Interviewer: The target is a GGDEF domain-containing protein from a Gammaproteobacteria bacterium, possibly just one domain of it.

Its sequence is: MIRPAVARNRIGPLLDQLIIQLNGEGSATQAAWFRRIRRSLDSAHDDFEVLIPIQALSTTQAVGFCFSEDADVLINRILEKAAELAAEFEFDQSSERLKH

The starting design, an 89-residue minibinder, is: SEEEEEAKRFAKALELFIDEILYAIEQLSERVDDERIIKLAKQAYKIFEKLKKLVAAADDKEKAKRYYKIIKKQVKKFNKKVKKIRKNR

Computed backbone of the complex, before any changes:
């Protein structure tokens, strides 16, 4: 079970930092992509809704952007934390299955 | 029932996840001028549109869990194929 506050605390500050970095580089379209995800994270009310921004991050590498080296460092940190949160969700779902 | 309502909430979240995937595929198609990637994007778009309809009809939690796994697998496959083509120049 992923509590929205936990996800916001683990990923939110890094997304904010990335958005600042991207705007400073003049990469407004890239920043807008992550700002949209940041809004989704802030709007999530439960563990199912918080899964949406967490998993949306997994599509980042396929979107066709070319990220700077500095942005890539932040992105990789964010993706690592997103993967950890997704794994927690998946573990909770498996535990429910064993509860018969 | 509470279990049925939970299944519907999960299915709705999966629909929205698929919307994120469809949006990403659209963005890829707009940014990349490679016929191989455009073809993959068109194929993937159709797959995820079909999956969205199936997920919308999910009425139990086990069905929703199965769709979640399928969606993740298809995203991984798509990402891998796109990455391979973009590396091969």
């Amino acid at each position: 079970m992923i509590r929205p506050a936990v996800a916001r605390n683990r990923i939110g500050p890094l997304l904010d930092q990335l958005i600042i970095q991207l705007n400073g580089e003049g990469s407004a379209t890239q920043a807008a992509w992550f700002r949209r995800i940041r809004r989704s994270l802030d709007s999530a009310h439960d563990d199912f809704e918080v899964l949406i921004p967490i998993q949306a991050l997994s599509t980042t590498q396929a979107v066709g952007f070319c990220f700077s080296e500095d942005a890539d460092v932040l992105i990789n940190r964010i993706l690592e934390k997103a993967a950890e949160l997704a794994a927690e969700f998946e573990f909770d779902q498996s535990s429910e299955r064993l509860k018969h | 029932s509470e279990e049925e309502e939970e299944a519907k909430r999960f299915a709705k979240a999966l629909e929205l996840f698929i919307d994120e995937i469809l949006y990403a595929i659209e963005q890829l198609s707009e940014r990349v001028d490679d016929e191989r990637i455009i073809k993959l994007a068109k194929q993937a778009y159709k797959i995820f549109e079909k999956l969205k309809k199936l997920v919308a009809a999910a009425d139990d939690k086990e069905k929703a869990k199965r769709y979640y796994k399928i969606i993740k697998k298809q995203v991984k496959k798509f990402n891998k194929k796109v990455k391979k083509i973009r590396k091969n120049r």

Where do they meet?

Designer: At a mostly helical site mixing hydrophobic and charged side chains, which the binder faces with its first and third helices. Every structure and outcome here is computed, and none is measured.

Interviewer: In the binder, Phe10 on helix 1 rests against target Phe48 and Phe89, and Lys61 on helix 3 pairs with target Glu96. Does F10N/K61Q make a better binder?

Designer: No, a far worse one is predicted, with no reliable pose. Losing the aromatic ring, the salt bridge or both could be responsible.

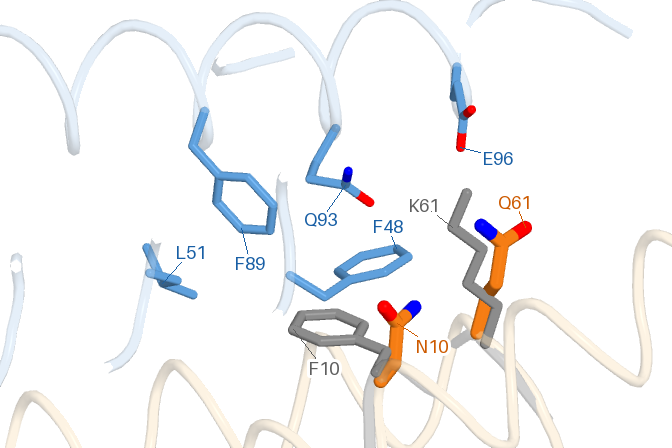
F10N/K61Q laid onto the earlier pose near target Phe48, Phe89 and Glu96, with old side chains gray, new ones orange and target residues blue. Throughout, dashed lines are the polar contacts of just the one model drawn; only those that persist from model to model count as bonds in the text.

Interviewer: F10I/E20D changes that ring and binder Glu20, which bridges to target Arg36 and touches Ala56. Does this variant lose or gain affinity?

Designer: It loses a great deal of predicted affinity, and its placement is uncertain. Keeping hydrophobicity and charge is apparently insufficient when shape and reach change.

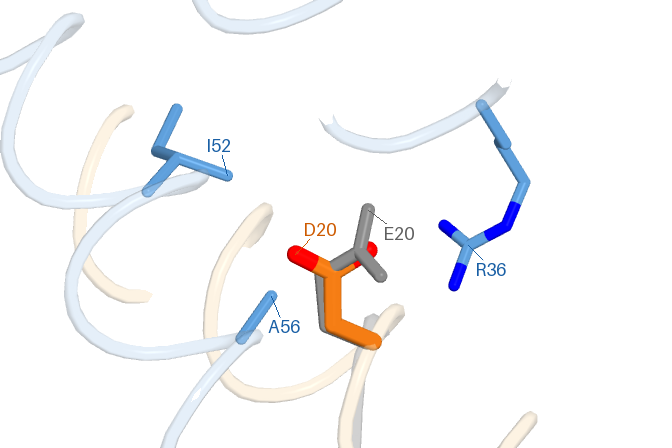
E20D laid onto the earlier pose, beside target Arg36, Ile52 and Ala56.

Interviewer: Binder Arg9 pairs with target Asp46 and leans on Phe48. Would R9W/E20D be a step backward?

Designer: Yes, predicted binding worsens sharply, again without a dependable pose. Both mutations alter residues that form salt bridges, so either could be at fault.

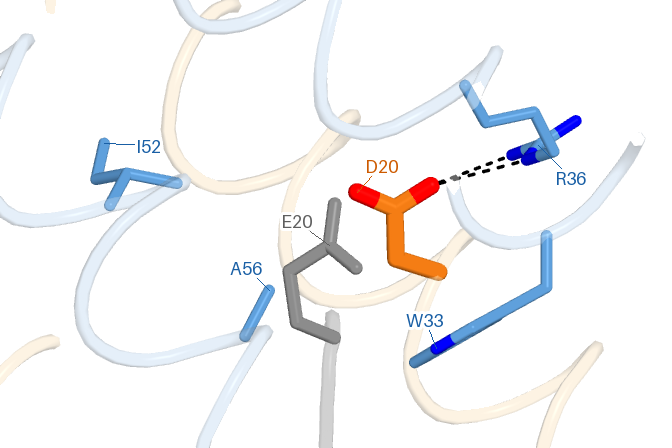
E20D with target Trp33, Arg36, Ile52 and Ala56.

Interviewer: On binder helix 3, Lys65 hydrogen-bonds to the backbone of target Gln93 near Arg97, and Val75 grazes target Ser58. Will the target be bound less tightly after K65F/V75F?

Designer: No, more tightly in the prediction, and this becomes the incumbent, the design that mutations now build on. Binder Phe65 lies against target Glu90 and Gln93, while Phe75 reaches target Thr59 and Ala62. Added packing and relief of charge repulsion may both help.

- TASK DETAILS: Please output only the lines from the first line of the entries through the line with "Computed backbone of", both included, exactly as written.

- OUTPUT FOR THIS EXERCISE:
Interviewer: The target is a GGDEF domain-containing protein from a Gammaproteobacteria bacterium, possibly just one domain of it.

Its sequence is: MIRPAVARNRIGPLLDQLIIQLNGEGSATQAAWFRRIRRSLDSAHDDFEVLIPIQALSTTQAVGFCFSEDADVLINRILEKAAELAAEFEFDQSSERLKH

The starting design, an 89-residue minibinder, is: SEEEEEAKRFAKALELFIDEILYAIEQLSERVDDERIIKLAKQAYKIFEKLKKLVAAADDKEKAKRYYKIIKKQVKKFNKKVKKIRKNR

Computed backbone of the complex, before any changes:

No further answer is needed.